> **Items listed in a dataset**:
-----

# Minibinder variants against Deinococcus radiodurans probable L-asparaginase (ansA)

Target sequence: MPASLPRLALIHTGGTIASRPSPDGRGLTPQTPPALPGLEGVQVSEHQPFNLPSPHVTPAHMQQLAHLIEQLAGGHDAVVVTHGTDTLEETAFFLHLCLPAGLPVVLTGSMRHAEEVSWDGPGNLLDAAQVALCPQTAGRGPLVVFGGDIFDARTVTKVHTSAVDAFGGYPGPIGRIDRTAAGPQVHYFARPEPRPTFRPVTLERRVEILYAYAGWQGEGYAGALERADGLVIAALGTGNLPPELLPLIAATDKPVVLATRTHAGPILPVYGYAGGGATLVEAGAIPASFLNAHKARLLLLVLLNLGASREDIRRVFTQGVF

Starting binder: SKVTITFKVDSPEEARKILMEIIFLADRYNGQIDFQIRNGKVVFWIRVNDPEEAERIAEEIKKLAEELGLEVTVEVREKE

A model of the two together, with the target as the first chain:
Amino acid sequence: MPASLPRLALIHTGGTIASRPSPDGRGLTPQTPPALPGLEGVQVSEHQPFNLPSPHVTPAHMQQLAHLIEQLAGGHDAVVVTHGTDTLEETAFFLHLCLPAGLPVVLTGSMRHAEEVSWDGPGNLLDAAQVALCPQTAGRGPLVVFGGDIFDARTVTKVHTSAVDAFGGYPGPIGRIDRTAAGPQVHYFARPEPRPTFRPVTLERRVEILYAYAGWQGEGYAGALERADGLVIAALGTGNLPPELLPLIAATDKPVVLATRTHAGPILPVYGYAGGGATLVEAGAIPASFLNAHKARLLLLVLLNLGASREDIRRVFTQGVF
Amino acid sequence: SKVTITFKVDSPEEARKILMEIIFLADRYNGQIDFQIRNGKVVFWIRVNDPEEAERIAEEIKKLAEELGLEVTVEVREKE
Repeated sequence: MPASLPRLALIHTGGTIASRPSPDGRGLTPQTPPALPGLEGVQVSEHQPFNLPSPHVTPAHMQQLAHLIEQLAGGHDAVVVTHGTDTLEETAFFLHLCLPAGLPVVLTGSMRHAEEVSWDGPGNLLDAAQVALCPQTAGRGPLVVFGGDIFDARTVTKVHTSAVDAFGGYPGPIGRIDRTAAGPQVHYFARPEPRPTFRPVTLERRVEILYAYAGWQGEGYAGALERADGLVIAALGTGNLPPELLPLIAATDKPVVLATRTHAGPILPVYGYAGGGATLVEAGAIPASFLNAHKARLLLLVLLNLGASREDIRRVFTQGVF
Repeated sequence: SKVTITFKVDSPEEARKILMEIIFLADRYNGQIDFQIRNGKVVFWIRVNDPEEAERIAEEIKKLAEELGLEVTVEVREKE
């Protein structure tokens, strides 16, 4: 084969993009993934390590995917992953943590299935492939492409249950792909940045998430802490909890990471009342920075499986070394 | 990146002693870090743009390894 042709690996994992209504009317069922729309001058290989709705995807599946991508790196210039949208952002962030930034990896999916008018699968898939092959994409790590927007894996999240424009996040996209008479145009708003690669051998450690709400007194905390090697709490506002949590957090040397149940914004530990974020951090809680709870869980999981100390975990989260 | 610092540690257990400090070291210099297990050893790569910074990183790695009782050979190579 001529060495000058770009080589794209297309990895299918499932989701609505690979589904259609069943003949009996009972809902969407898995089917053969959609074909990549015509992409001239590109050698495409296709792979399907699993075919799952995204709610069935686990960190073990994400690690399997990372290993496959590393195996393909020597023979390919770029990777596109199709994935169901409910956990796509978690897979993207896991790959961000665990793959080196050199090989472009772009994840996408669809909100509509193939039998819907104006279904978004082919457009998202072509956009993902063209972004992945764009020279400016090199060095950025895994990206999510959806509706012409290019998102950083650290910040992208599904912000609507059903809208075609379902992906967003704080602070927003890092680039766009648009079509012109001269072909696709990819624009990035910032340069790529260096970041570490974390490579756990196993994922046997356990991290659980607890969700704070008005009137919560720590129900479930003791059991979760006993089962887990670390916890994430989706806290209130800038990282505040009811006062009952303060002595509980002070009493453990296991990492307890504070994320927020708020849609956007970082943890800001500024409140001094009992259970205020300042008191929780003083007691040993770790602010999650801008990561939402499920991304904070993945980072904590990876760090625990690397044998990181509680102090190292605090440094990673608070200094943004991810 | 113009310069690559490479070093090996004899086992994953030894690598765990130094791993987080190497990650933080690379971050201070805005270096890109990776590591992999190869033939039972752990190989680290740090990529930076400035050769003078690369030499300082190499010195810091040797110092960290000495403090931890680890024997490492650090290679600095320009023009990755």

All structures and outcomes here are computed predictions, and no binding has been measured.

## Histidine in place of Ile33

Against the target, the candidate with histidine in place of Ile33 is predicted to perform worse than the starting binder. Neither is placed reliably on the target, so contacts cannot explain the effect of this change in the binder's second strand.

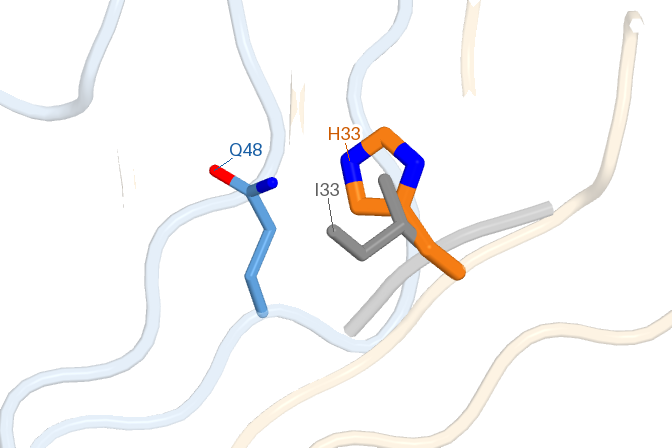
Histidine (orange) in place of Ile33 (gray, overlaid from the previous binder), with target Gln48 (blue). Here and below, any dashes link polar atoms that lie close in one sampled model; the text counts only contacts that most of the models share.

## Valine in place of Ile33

-----

> **EXERCISE INSTRUCTIONS**: Transcribe every record above in full. Pictures stay out of the copy.

> **WRITTEN REPLY**:
# Minibinder variants against Deinococcus radiodurans probable L-asparaginase (ansA)

Target sequence: MPASLPRLALIHTGGTIASRPSPDGRGLTPQTPPALPGLEGVQVSEHQPFNLPSPHVTPAHMQQLAHLIEQLAGGHDAVVVTHGTDTLEETAFFLHLCLPAGLPVVLTGSMRHAEEVSWDGPGNLLDAAQVALCPQTAGRGPLVVFGGDIFDARTVTKVHTSAVDAFGGYPGPIGRIDRTAAGPQVHYFARPEPRPTFRPVTLERRVEILYAYAGWQGEGYAGALERADGLVIAALGTGNLPPELLPLIAATDKPVVLATRTHAGPILPVYGYAGGGATLVEAGAIPASFLNAHKARLLLLVLLNLGASREDIRRVFTQGVF

Starting binder: SKVTITFKVDSPEEARKILMEIIFLADRYNGQIDFQIRNGKVVFWIRVNDPEEAERIAEEIKKLAEELGLEVTVEVREKE

A model of the two together, with the target as the first chain:
Amino acid sequence: MPASLPRLALIHTGGTIASRPSPDGRGLTPQTPPALPGLEGVQVSEHQPFNLPSPHVTPAHMQQLAHLIEQLAGGHDAVVVTHGTDTLEETAFFLHLCLPAGLPVVLTGSMRHAEEVSWDGPGNLLDAAQVALCPQTAGRGPLVVFGGDIFDARTVTKVHTSAVDAFGGYPGPIGRIDRTAAGPQVHYFARPEPRPTFRPVTLERRVEILYAYAGWQGEGYAGALERADGLVIAALGTGNLPPELLPLIAATDKPVVLATRTHAGPILPVYGYAGGGATLVEAGAIPASFLNAHKARLLLLVLLNLGASREDIRRVFTQGVF
Amino acid sequence: SKVTITFKVDSPEEARKILMEIIFLADRYNGQIDFQIRNGKVVFWIRVNDPEEAERIAEEIKKLAEELGLEVTVEVREKE
Repeated sequence: MPASLPRLALIHTGGTIASRPSPDGRGLTPQTPPALPGLEGVQVSEHQPFNLPSPHVTPAHMQQLAHLIEQLAGGHDAVVVTHGTDTLEETAFFLHLCLPAGLPVVLTGSMRHAEEVSWDGPGNLLDAAQVALCPQTAGRGPLVVFGGDIFDARTVTKVHTSAVDAFGGYPGPIGRIDRTAAGPQVHYFARPEPRPTFRPVTLERRVEILYAYAGWQGEGYAGALERADGLVIAALGTGNLPPELLPLIAATDKPVVLATRTHAGPILPVYGYAGGGATLVEAGAIPASFLNAHKARLLLLVLLNLGASREDIRRVFTQGVF
Repeated sequence: SKVTITFKVDSPEEARKILMEIIFLADRYNGQIDFQIRNGKVVFWIRVNDPEEAERIAEEIKKLAEELGLEVTVEVREKE
């Protein structure tokens, strides 16, 4: 084969993009993934390590995917992953943590299935492939492409249950792909940045998430802490909890990471009342920075499986070394 | 990146002693870090743009390894 042709690996994992209504009317069922729309001058290989709705995807599946991508790196210039949208952002962030930034990896999916008018699968898939092959994409790590927007894996999240424009996040996209008479145009708003690669051998450690709400007194905390090697709490506002949590957090040397149940914004530990974020951090809680709870869980999981100390975990989260 | 610092540690257990400090070291210099297990050893790569910074990183790695009782050979190579 001529060495000058770009080589794209297309990895299918499932989701609505690979589904259609069943003949009996009972809902969407898995089917053969959609074909990549015509992409001239590109050698495409296709792979399907699993075919799952995204709610069935686990960190073990994400690690399997990372290993496959590393195996393909020597023979390919770029990777596109199709994935169901409910956990796509978690897979993207896991790959961000665990793959080196050199090989472009772009994840996408669809909100509509193939039998819907104006279904978004082919457009998202072509956009993902063209972004992945764009020279400016090199060095950025895994990206999510959806509706012409290019998102950083650290910040992208599904912000609507059903809208075609379902992906967003704080602070927003890092680039766009648009079509012109001269072909696709990819624009990035910032340069790529260096970041570490974390490579756990196993994922046997356990991290659980607890969700704070008005009137919560720590129900479930003791059991979760006993089962887990670390916890994430989706806290209130800038990282505040009811006062009952303060002595509980002070009493453990296991990492307890504070994320927020708020849609956007970082943890800001500024409140001094009992259970205020300042008191929780003083007691040993770790602010999650801008990561939402499920991304904070993945980072904590990876760090625990690397044998990181509680102090190292605090440094990673608070200094943004991810 | 113009310069690559490479070093090996004899086992994953030894690598765990130094791993987080190497990650933080690379971050201070805005270096890109990776590591992999190869033939039972752990190989680290740090990529930076400035050769003078690369030499300082190499010195810091040797110092960290000495403090931890680890024997490492650090290679600095320009023009990755």

All structures and outcomes here are computed predictions, and no binding has been measured.

## Histidine in place of Ile33

Against the target, the candidate with histidine in place of Ile33 is predicted to perform worse than the starting binder. Neither is placed reliably on the target, so contacts cannot explain the effect of this change in the binder's second strand.

Histidine (orange) in place of Ile33 (gray, overlaid from the previous binder), with target Gln48 (blue). Here and below, any dashes link polar atoms that lie close in one sampled model; the text counts only contacts that most of the models share.

## Valine in place of Ile33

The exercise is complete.